みなさまの温かい感想と御尤もな御意見ありがとうございます。今後は、定期的に更新できるように頑張ってみようと思います。


誤字脱字や気になることがあれば御意見くだされば幸いです。


ご感想にあった人物紹介等は、序章が終わるタイミングで載せたいと思います。

「私は、貴方との一騎打ちを望みます。勿論のこと龍王達の援助は無しですが、ハンデを与えましょう。どうでしょうか?」


レオナールに恍惚とした笑みを浮かべ問い掛けるテジー。

レオナールは、そんなテジーを相手に苦悶の表情を浮かべ答える。


「分かった。

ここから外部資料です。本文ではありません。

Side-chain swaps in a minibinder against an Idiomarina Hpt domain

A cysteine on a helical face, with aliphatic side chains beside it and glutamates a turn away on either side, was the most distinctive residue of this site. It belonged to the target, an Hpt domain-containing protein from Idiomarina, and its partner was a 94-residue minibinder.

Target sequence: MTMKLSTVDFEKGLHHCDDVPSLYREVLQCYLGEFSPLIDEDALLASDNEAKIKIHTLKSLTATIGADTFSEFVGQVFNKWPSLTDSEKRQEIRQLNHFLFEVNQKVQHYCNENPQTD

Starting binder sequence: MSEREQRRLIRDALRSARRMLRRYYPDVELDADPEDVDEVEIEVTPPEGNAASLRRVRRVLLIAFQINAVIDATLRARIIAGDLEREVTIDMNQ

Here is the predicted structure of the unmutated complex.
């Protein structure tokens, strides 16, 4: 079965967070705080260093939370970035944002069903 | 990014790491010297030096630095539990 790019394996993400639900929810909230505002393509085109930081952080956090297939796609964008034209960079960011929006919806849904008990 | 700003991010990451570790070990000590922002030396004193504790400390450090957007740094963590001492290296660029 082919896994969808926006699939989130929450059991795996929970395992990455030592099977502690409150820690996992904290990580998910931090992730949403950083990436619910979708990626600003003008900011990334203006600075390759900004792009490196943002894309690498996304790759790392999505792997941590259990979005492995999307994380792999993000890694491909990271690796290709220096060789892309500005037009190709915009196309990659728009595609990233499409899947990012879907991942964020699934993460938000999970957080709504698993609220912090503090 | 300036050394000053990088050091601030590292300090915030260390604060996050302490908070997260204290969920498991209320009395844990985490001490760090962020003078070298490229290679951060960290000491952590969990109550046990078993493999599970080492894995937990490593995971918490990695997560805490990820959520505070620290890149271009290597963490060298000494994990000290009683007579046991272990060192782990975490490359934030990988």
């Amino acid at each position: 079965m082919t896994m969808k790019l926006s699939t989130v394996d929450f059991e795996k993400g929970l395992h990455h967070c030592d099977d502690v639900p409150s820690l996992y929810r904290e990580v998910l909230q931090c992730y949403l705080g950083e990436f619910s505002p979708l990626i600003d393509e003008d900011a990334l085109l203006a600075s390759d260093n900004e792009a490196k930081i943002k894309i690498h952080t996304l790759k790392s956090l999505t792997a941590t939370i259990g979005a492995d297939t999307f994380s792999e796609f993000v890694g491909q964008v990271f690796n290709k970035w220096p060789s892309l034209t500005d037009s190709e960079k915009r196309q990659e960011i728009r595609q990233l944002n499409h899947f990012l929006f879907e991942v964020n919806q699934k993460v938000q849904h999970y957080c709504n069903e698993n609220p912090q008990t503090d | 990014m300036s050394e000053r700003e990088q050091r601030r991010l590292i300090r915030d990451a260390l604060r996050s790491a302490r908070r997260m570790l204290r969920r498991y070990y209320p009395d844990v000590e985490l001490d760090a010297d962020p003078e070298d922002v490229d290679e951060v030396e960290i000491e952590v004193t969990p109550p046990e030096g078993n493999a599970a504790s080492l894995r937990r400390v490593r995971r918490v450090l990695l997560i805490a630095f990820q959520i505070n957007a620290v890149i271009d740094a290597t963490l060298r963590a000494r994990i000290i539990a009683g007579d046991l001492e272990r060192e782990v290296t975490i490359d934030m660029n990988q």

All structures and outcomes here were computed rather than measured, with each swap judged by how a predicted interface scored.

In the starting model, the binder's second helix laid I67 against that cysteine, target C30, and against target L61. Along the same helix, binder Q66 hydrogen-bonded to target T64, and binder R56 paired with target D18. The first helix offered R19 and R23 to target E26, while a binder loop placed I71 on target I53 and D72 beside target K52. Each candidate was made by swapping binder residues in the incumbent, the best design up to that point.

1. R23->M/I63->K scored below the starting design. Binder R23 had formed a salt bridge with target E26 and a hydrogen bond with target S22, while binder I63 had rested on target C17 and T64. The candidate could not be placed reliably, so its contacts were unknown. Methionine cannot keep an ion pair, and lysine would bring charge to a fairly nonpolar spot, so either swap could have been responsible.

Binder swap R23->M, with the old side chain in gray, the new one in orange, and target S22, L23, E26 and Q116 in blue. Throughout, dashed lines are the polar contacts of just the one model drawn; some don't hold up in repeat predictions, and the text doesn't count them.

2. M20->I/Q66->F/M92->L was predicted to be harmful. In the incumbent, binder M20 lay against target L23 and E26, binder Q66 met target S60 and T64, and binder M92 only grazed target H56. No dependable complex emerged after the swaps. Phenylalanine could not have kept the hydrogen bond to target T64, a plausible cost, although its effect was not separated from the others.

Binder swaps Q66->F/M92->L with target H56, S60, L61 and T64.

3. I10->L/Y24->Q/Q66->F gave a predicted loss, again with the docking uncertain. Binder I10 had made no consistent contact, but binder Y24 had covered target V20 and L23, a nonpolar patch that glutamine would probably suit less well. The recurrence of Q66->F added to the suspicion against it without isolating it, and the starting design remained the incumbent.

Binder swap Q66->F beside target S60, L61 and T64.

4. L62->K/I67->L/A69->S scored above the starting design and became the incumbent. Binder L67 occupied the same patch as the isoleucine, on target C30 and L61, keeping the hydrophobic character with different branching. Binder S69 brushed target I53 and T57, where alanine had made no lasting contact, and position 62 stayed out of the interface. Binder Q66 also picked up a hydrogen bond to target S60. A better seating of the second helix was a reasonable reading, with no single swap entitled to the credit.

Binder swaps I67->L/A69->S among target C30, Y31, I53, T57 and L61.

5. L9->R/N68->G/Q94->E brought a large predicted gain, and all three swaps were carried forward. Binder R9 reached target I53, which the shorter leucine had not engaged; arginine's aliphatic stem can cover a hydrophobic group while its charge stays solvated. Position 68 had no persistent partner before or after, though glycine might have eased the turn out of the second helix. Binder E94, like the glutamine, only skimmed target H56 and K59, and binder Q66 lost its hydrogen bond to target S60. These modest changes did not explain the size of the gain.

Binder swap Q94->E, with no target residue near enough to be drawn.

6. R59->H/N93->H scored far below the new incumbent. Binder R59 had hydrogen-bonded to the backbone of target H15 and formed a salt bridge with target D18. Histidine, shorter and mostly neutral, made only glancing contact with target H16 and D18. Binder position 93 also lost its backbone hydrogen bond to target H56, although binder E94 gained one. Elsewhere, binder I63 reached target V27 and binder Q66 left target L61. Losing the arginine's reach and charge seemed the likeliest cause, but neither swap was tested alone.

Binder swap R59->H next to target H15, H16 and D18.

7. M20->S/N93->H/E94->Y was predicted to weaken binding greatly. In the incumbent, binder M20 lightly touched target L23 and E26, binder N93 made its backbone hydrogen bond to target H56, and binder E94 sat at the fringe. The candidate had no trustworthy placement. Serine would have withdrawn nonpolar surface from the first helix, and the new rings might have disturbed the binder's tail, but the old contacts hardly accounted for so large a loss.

いいだろう……その一騎打ち受けてやろうじゃないか。」


「おや?……クフフフフ。おっと、これは失礼。正直なところ即答されるとは思ってもいませんでしたので……。参考迄にお聞きしたいのですが、何故龍王達(かれら)を使って私を殺さないのですか?」


テジーは、レオナールの返答に一瞬細目を見開き声を上げると、直ぐ様先程の笑みを取り戻しレオナールに再度問い掛けた。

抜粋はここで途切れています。